Suppression of orbital ordering by chemical pressure in FeSe1-xSx

TL;DR

This study uses high-resolution ARPES to examine how chemical pressure from sulfur substitution affects the electronic structure and orbital ordering in FeSe1-xSx, revealing suppression of structural transition and changes in orbital band splitting.

Contribution

It provides detailed insights into how isovalent S substitution suppresses orbital ordering and modifies the electronic structure in FeSe, advancing understanding of structural transitions in iron-based superconductors.

Findings

Suppression of structural transition temperature from 87K to 58K with S substitution.

Reduction in band splitting between dyz and dxz orbitals as S content increases.

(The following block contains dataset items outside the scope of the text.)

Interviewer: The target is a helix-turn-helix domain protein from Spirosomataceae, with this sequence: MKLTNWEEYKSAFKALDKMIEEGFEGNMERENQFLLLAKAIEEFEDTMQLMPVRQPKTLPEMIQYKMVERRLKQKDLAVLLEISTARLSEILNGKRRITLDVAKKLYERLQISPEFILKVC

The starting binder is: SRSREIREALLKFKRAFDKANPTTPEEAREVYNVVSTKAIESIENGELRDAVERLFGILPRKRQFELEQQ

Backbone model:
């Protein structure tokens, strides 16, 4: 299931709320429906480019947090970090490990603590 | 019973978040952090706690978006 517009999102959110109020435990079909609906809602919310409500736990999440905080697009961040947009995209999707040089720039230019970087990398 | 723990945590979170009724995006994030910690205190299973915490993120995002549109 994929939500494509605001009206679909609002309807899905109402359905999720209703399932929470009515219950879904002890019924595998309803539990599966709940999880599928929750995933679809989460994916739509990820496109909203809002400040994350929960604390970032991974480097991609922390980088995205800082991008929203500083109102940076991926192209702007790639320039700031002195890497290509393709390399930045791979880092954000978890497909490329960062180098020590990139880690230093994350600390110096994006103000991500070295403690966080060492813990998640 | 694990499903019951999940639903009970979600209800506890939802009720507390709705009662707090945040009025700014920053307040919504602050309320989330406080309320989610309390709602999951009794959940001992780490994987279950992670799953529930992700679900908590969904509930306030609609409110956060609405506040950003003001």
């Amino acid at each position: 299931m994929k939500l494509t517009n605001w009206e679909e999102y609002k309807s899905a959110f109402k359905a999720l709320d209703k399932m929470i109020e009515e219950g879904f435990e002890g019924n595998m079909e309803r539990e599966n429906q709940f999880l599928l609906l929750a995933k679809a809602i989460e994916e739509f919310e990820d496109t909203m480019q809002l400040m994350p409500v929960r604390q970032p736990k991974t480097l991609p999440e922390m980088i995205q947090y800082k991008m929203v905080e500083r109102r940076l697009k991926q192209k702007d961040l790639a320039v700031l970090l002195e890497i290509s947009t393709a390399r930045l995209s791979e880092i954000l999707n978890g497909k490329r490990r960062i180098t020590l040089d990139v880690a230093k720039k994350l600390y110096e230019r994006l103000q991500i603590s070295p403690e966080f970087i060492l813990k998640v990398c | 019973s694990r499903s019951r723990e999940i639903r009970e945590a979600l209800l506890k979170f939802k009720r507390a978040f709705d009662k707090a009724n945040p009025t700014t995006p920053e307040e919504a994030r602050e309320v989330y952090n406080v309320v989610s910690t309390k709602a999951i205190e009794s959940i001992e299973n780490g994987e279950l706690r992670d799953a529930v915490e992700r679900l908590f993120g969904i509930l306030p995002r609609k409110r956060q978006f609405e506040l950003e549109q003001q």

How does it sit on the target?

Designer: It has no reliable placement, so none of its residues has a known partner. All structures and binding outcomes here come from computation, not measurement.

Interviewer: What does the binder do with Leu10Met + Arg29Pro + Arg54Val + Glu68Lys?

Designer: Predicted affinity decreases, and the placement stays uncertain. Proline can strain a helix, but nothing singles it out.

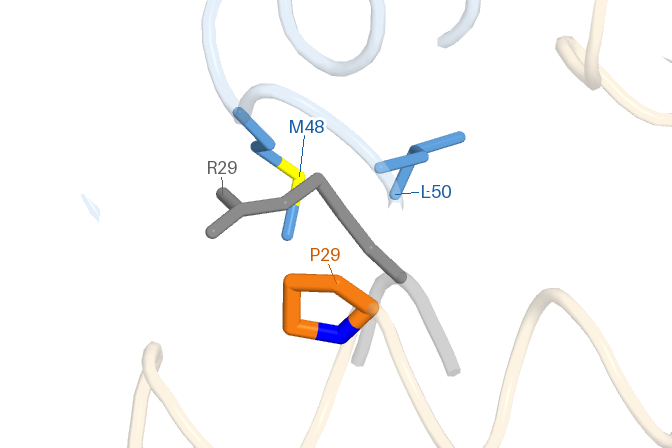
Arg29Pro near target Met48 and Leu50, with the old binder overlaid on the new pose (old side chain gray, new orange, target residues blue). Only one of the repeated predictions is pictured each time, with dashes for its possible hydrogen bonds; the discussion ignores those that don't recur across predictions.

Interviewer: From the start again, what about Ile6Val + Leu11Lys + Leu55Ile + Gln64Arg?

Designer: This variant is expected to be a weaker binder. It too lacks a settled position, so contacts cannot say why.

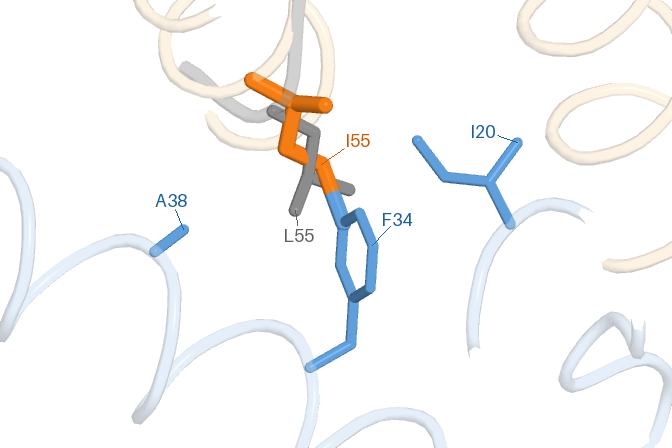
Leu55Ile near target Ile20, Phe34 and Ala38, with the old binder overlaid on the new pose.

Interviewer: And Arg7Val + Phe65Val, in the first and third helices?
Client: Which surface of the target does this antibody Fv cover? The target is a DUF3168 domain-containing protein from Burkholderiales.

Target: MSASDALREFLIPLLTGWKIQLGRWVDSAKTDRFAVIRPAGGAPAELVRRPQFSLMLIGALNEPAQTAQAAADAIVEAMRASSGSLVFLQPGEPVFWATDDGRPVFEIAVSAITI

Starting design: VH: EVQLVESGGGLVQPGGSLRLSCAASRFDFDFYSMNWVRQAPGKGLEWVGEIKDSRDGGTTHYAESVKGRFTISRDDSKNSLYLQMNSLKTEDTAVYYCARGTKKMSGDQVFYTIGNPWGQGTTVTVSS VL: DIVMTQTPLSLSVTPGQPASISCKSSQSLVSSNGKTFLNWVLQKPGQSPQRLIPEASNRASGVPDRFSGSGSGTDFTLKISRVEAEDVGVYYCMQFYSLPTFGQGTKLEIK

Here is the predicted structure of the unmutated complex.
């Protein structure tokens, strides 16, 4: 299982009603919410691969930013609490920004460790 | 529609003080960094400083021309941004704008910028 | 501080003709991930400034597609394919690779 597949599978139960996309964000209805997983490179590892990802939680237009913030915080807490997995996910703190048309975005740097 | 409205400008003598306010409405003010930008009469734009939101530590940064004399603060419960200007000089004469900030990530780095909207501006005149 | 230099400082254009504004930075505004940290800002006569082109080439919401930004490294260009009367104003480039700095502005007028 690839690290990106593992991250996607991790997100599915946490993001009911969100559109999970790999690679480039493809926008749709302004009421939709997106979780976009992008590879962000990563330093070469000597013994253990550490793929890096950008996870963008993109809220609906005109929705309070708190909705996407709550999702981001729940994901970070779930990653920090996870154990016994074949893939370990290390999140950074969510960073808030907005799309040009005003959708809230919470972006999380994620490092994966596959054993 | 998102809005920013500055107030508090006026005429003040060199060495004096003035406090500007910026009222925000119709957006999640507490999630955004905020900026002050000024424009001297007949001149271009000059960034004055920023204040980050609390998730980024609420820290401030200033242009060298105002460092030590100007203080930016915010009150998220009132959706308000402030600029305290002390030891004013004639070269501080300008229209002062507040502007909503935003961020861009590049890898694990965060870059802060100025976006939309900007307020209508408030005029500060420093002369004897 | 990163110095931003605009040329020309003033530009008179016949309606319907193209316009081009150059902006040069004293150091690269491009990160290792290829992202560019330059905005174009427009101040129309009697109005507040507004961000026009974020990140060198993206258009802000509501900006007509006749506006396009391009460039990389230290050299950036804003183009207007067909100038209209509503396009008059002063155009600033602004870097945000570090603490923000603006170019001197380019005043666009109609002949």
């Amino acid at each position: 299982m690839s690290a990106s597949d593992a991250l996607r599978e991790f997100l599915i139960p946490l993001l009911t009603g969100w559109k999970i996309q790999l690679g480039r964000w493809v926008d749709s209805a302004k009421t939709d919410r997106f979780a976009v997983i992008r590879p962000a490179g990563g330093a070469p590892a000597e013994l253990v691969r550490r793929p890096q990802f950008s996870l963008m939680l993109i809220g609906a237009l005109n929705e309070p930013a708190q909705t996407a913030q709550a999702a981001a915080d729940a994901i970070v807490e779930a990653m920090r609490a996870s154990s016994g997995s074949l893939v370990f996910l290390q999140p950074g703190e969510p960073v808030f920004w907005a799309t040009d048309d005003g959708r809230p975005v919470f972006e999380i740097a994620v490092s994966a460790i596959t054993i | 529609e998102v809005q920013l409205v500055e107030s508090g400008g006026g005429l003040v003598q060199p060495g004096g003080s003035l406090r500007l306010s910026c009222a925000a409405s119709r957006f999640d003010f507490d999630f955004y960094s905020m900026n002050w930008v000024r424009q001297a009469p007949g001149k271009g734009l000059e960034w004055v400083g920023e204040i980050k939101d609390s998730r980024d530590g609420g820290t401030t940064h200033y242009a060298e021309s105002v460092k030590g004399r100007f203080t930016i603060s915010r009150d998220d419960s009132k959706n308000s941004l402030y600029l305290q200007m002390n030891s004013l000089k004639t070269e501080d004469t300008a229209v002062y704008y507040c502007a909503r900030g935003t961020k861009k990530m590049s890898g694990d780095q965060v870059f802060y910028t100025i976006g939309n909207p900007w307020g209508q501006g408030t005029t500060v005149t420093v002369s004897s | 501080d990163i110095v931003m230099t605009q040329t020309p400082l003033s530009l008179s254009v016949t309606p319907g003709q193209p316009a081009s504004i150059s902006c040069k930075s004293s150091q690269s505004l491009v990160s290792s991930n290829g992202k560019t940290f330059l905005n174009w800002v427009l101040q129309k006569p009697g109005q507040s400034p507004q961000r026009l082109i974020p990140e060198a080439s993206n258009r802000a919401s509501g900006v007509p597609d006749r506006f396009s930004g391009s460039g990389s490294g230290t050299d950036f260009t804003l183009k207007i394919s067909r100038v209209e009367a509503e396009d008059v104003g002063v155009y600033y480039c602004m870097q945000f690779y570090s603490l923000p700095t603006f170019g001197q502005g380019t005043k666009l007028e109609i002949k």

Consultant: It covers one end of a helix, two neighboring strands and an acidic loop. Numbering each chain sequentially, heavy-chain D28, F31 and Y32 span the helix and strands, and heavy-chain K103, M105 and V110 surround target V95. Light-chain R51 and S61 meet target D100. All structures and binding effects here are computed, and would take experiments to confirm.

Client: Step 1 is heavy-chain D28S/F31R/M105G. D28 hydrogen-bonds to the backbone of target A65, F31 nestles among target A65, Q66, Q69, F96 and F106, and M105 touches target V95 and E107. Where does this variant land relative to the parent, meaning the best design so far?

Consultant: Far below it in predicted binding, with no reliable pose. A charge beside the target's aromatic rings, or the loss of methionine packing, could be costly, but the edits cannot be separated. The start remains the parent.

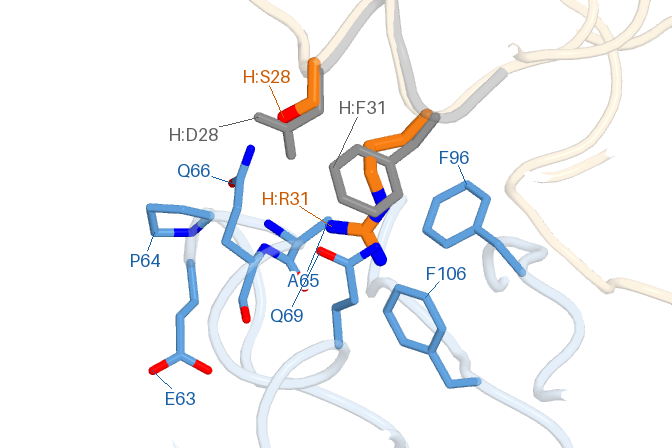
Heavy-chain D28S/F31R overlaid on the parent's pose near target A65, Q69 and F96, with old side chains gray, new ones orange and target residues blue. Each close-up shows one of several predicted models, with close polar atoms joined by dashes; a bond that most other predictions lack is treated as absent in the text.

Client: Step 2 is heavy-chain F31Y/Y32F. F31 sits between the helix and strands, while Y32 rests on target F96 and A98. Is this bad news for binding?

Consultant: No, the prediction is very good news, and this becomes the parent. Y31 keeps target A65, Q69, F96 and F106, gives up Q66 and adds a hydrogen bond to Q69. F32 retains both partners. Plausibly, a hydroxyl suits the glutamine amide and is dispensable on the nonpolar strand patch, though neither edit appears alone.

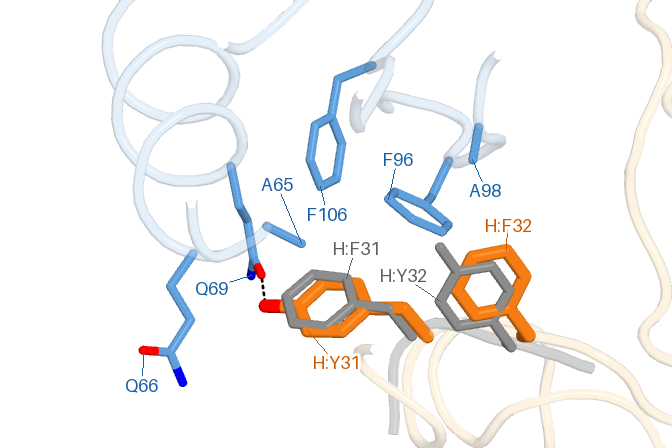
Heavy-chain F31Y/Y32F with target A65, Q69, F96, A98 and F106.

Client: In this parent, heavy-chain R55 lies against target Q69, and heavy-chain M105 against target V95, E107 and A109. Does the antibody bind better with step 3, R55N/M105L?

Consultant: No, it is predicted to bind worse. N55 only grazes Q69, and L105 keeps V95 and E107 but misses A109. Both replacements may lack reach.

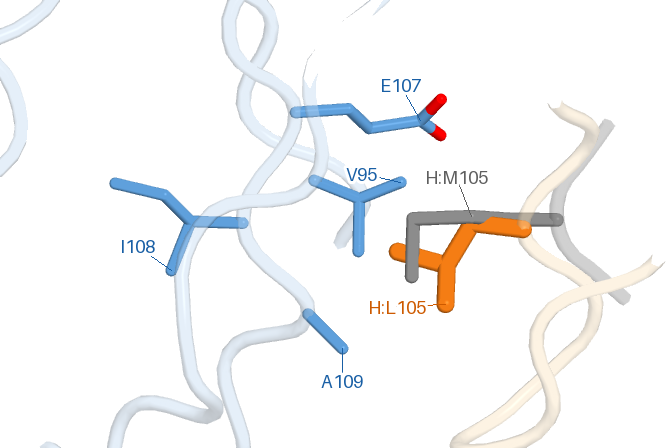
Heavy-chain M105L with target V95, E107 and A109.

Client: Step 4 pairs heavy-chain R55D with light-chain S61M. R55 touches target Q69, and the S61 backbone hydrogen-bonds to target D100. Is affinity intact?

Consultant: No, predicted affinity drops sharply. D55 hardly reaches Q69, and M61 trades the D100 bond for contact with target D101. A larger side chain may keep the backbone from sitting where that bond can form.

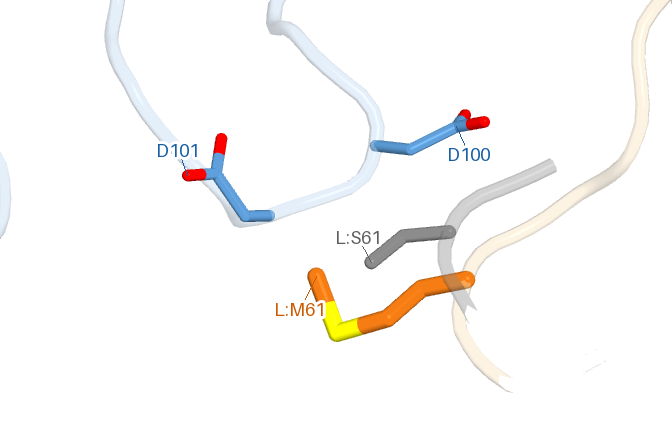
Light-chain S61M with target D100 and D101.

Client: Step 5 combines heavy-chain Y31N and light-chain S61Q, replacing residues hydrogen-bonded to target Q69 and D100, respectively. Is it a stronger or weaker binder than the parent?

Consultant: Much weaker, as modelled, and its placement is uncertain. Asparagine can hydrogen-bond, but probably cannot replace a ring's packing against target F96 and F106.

Detection of the inner hole pocket below the Fermi level at x=0.12.

Abstract

We report a high-resolution angle-resolved photo-emission spectroscopy study of the evolution of the electronic structure of FeSe1-xSx single crystals. Isovalent S substitution onto the Se site constitutes a chemical pressure which subtly modifies the electronic structure of FeSe at high temperatures and induces a suppression of the tetragonal-symmetry-breaking structural transition temperature from 87K to 58K for x=0.15. With increasing S substitution, we find smaller splitting between bands with dyz and dxz orbital character and weaker anisotropic distortions of the low temperature Fermi surfaces. These effects evolve systematically as a function of both S substitution and temperature, providing strong evidence that an orbital ordering is the underlying order parameter of the structural transition in FeSe1-xSx. Finally, we detect the small inner hole pocket for x=0.12, which is pushed below the Fermi level in the orbitally-ordered low temperature Fermi surface of FeSe.